Быть может начало: «он будет Лужиным» — значит: он будет шахматным королем. Талантливым, изумительно талантливым королем, который, тем не менее, обречен. Ибо — «он будет Лужиным», фигурой, тогда как сам мечтал быть живым. Он и окружен не людьми (здесь можно перечислить почти всех действующих лиц), но шахматными фигурами (вспомним «тихоню»-одноклассника с его очевидной «пешечной» ролью), и, вступив в Зазеркалье, он утрачивает над ними власть: изобретает «защиту» (опять «защиту Лужина»), но уже поздно, уже черные фигуры загоняют его в угол, ему уже некуда ходить, надо запереться (уйти за пешечный ряд?), но и здесь его настигает невидимая страшная сила. Из комнаты нет выхода (т. е. буквально «некуда пойти»), и ему кто-то угрожает — это ощущение шахматного короля в матовой ситуации.

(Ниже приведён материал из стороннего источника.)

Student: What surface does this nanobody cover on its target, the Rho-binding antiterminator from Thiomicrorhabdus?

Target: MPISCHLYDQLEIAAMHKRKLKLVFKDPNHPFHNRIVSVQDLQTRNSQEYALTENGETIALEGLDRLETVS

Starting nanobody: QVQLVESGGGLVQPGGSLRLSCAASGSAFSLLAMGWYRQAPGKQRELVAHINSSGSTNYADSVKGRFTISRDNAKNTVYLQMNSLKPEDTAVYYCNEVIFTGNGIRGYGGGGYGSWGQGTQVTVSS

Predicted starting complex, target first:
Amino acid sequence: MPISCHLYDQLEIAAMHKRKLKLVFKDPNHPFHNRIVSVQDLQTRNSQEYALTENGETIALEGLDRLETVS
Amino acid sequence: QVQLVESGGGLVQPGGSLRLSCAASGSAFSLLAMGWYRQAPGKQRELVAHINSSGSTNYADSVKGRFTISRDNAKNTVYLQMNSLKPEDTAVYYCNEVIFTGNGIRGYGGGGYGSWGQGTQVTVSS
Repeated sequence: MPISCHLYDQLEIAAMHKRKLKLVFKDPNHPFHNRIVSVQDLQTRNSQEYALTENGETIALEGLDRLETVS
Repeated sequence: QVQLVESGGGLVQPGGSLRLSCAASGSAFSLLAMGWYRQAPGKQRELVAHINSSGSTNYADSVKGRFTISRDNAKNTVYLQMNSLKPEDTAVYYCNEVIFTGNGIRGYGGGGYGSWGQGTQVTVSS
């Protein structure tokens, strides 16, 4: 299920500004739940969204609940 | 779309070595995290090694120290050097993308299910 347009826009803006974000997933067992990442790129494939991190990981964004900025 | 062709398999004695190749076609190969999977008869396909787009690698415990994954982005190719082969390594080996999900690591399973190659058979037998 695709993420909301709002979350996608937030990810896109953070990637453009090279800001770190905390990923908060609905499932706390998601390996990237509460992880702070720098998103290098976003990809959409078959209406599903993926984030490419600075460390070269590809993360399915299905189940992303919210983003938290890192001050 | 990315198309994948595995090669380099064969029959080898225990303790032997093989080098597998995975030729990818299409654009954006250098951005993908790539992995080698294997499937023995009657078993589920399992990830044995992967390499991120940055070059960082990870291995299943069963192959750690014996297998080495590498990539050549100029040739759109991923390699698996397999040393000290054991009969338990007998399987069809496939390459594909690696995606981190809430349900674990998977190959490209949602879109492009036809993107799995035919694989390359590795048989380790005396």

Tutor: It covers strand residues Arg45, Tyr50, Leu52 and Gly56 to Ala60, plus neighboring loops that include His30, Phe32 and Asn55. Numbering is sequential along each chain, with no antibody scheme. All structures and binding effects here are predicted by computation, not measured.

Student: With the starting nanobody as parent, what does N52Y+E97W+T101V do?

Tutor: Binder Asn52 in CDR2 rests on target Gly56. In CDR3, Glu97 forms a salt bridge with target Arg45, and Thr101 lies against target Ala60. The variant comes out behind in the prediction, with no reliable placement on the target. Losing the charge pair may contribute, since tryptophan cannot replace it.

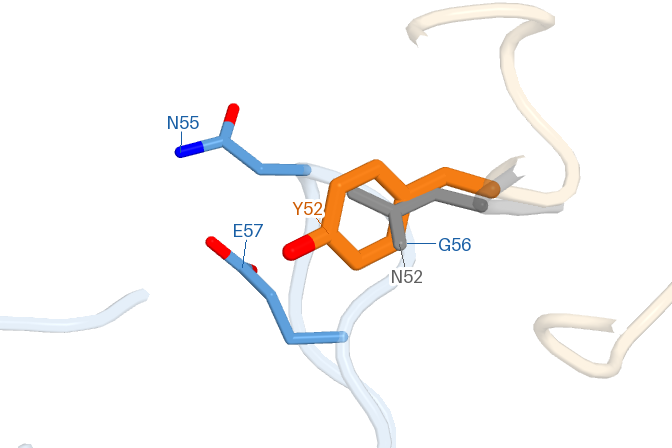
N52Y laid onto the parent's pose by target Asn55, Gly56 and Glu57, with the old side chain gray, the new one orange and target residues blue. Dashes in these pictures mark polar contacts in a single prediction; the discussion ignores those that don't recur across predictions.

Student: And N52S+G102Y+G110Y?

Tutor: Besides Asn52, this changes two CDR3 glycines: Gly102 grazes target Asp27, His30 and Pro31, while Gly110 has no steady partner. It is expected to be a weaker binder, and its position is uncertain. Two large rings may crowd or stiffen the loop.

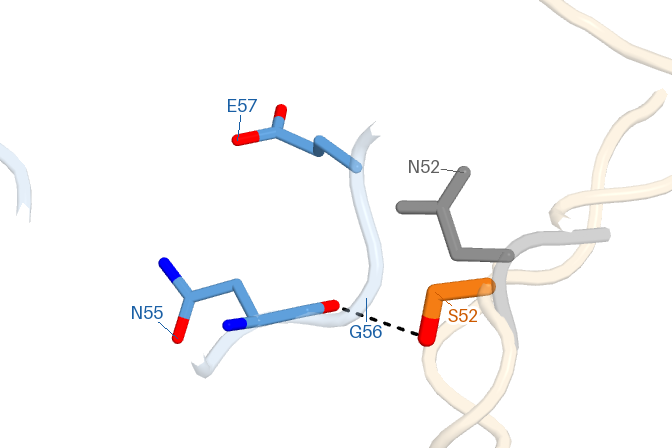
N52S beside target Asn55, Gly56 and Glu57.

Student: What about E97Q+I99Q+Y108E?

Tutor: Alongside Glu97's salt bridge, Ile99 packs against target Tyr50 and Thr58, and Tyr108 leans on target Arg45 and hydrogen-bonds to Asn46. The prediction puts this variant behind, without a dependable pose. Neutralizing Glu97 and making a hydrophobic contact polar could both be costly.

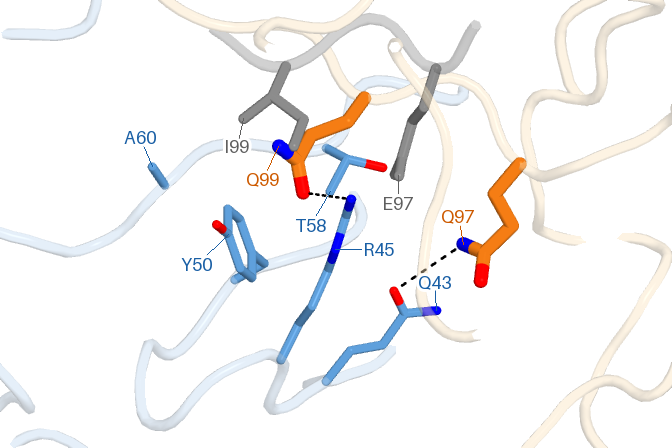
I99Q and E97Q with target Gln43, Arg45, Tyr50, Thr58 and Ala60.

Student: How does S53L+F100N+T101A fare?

«В верхней части чернела квадратная ночь с зеркальным отливом». Это последняя, «матовая» клетка, с зеркалом, за которым — опять — «Зазеркалье». Лужин спасается, он, порезавшись, протискивается в окно. Повис на раме: отпустить — и спасен. Но куда он уходит из страшной шахматной бездны? «Прежде чем отпустить, он глянул вниз. Там шло какое-то торопливое подготовление: собирались, выравнивались отражения окон, вся бездна распадалась на бледные и темные квадраты...» Это — шахматная доска, это опять шахматная доска, — «...он увидел, какая именно вечность угодливо и неумолимо раскинулась перед ним».

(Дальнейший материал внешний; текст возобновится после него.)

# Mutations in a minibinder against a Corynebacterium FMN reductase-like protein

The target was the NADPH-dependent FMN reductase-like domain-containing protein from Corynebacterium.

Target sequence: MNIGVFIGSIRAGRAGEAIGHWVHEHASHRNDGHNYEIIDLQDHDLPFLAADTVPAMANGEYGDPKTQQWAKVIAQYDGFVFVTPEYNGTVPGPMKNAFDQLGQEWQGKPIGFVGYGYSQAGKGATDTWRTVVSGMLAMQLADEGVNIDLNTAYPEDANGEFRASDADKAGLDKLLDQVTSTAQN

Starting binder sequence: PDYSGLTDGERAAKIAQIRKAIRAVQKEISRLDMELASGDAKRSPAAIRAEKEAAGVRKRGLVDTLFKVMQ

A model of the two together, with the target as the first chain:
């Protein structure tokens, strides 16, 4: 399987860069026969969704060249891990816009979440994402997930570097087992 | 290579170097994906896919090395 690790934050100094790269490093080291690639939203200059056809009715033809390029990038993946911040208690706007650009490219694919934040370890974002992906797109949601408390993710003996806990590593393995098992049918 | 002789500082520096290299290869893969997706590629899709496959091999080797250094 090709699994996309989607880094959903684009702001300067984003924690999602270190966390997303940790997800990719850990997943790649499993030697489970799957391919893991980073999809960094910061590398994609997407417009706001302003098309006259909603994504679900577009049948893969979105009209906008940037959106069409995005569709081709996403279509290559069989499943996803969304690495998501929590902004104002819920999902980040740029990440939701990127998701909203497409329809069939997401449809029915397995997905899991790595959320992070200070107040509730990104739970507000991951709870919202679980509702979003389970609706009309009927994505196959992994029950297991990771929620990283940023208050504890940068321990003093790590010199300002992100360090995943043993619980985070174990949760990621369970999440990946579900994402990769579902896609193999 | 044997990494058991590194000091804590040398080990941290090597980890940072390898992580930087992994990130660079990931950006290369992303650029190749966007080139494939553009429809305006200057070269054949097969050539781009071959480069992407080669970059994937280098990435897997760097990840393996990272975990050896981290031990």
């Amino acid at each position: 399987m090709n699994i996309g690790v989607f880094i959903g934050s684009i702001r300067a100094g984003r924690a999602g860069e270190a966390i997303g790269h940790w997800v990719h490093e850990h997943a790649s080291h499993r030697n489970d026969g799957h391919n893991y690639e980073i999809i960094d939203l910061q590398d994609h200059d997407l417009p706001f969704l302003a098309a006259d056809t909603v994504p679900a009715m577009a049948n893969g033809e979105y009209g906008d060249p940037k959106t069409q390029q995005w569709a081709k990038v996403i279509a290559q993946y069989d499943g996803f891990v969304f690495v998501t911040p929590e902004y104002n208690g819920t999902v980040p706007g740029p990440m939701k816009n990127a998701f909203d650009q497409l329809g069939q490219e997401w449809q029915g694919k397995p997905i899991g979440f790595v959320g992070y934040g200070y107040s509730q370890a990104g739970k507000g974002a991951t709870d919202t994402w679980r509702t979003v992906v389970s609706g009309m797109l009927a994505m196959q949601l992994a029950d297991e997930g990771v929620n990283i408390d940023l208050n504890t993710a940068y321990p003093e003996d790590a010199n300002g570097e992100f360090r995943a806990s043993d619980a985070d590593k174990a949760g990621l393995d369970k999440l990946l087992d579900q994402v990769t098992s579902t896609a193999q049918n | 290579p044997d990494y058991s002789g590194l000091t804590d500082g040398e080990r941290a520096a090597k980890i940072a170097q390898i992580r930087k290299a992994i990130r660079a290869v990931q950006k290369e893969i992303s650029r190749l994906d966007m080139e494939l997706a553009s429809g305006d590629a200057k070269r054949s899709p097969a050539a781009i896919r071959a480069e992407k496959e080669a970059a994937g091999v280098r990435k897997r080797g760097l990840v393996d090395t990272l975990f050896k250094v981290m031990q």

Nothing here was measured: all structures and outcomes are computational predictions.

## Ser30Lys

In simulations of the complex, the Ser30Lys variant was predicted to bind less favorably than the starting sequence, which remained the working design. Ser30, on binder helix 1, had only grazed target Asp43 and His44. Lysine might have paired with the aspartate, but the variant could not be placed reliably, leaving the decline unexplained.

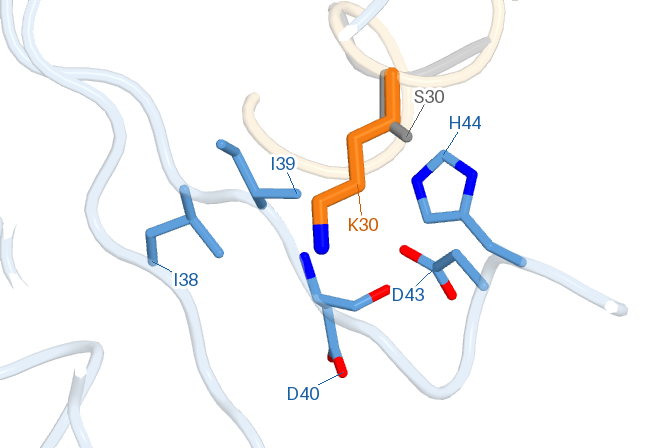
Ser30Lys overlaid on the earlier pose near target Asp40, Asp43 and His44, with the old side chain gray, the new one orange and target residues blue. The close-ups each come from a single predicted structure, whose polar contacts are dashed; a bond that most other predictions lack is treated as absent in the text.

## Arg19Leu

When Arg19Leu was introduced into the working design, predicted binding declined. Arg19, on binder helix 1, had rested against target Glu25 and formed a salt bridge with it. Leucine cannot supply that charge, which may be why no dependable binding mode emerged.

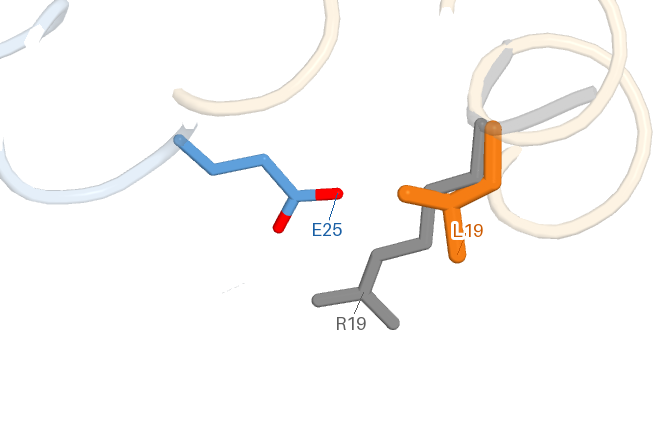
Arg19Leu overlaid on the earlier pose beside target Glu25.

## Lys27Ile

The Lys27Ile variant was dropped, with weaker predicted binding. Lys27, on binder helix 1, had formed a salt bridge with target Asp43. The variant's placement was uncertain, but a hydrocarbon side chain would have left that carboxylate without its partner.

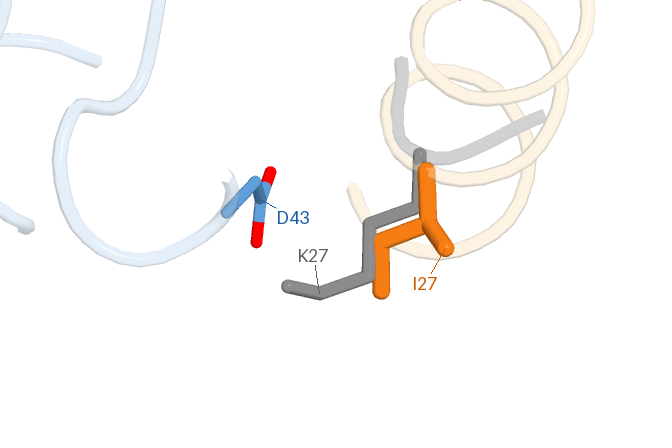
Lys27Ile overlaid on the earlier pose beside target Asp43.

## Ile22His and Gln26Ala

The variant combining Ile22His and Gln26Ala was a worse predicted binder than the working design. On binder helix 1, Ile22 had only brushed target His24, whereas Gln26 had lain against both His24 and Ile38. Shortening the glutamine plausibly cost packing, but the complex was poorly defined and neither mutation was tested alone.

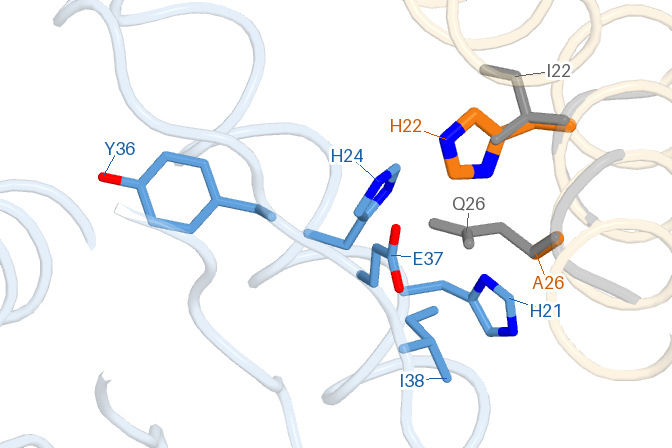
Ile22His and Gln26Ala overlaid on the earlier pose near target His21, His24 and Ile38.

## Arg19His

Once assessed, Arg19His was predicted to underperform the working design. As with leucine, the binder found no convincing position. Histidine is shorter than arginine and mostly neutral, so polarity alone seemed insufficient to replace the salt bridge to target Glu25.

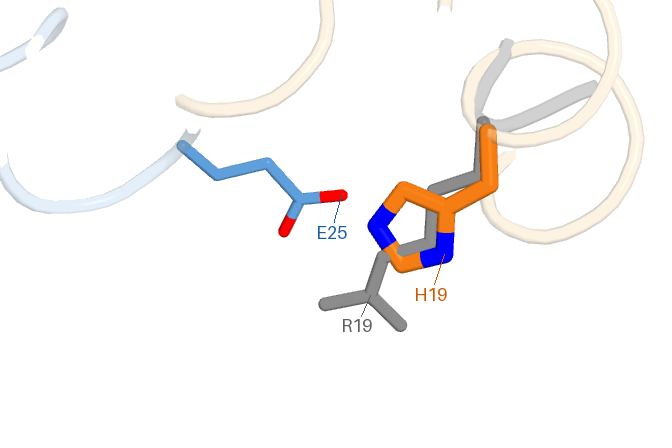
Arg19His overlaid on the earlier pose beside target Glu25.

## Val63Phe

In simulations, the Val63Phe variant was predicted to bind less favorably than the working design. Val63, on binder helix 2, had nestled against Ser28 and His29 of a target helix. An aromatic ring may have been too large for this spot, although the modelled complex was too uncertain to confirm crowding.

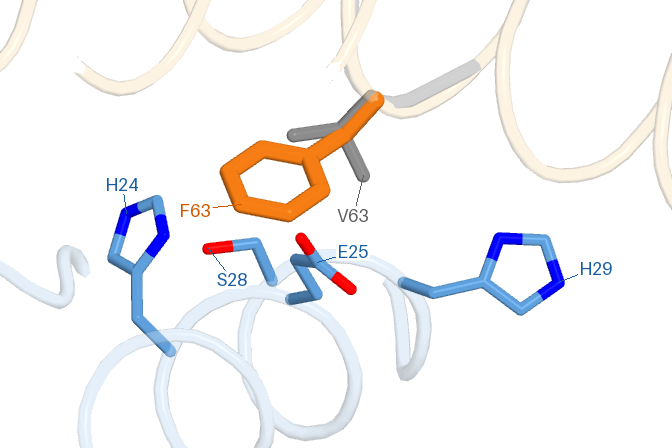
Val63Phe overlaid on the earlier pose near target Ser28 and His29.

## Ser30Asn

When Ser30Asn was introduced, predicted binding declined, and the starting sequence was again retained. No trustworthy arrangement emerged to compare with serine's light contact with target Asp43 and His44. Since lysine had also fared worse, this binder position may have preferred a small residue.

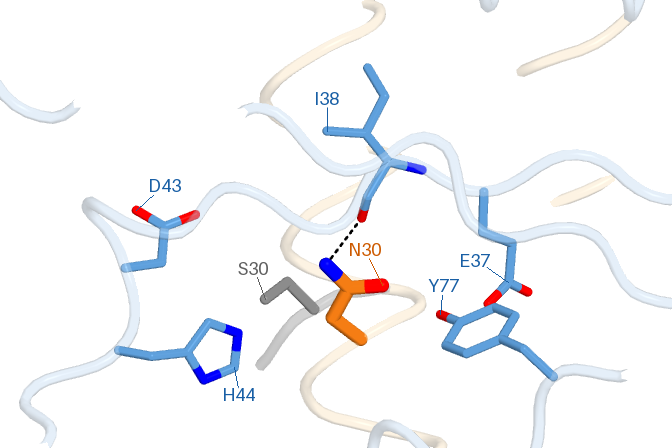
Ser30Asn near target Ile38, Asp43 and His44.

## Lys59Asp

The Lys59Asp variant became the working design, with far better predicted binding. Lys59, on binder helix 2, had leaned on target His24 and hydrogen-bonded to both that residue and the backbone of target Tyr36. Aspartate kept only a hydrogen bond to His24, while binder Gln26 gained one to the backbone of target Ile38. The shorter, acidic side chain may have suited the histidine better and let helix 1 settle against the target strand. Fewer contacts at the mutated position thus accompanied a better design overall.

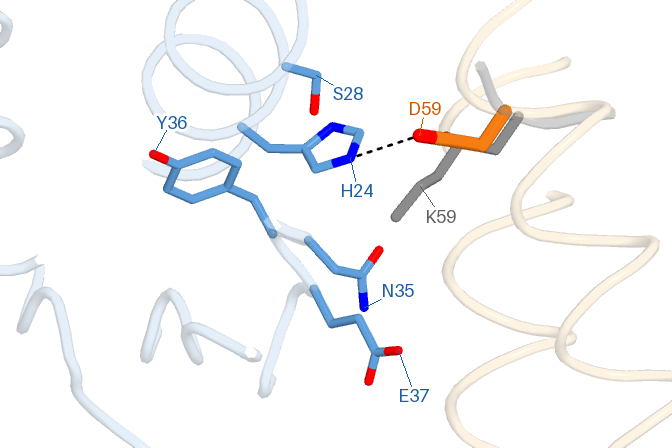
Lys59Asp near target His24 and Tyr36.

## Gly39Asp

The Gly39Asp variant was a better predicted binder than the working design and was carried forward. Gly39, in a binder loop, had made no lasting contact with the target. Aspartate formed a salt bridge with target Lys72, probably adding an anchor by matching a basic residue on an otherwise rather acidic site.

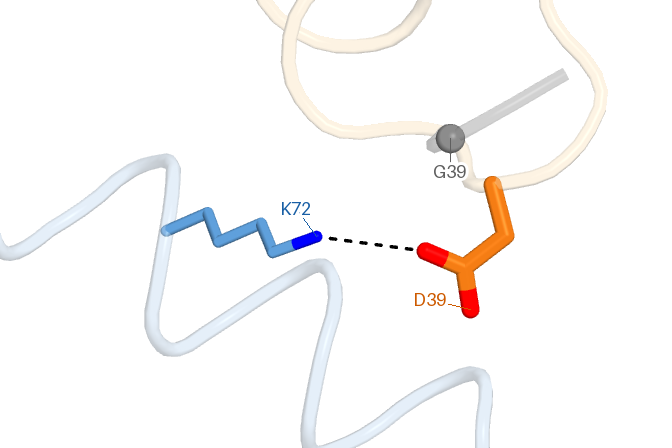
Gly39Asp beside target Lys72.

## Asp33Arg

Шахматный король повержен, его уберут в коробку, но в назначенный срок фигуры снова будут расставлены по все тем же неумолимым квадратам, и белый король в ту же минуту, когда мягкая, войлочная его подошва коснется клетки, узнает, что «он будет Лужиным». Трагедия романа не в гибели героя, а в неизбежное порочного круга, когда он из одного «фигурного» мира переходит в другой, в третий: «все будет так, исхода нет». Он хочет жить, хочет быть живым, быть «Александром Ивановичем», но это имя прозвучит опять лишь в тот момент, когда окажется: «никакого Александра Ивановича не было».
Тот круг, который наметился в «Лужине» (закончив одну человеческую комедию — начать новую), с особой силой был прочерчен Набоковым в рассказе с одноименным названием:
«Во-вторых, потому что в нем разыгралась бешеная тоска по России. В-третьих...»
Кажется, что может быть проще: заглянуть в конец, увидеть, что последнее предложение начинается с «во-первых», и заявить, что все здесь продумано, что после конца надо опять читать начало, что рассказ и построен как «Круг». Но остается вопрос: «Зачем?»
За «во-вторых» следует сразу и «в-третьих»: «В-третьих, наконец, потому что ему было жаль своей тогдашней молодости...» Уже прозвучавшее слово «тоска» усилено этим «жаль», но пока все это читается как некоторые «сведения» о герое, мы еще не чувствуем его самого. Герою жаль молодости, жаль «всего связанного с нею — злости, неуклюжести, жара, — и ослепительно-зеленых утр, когда в роще можно было оглохнуть от иволог». Жалеть о своей «злости» или «неуклюжести» всегда странно, но сейчас эта «злость» и «неуклюжесть» связана с ушедшей молодостью. Тоска — лишь о невозвратном времени, а не собственно о «злости».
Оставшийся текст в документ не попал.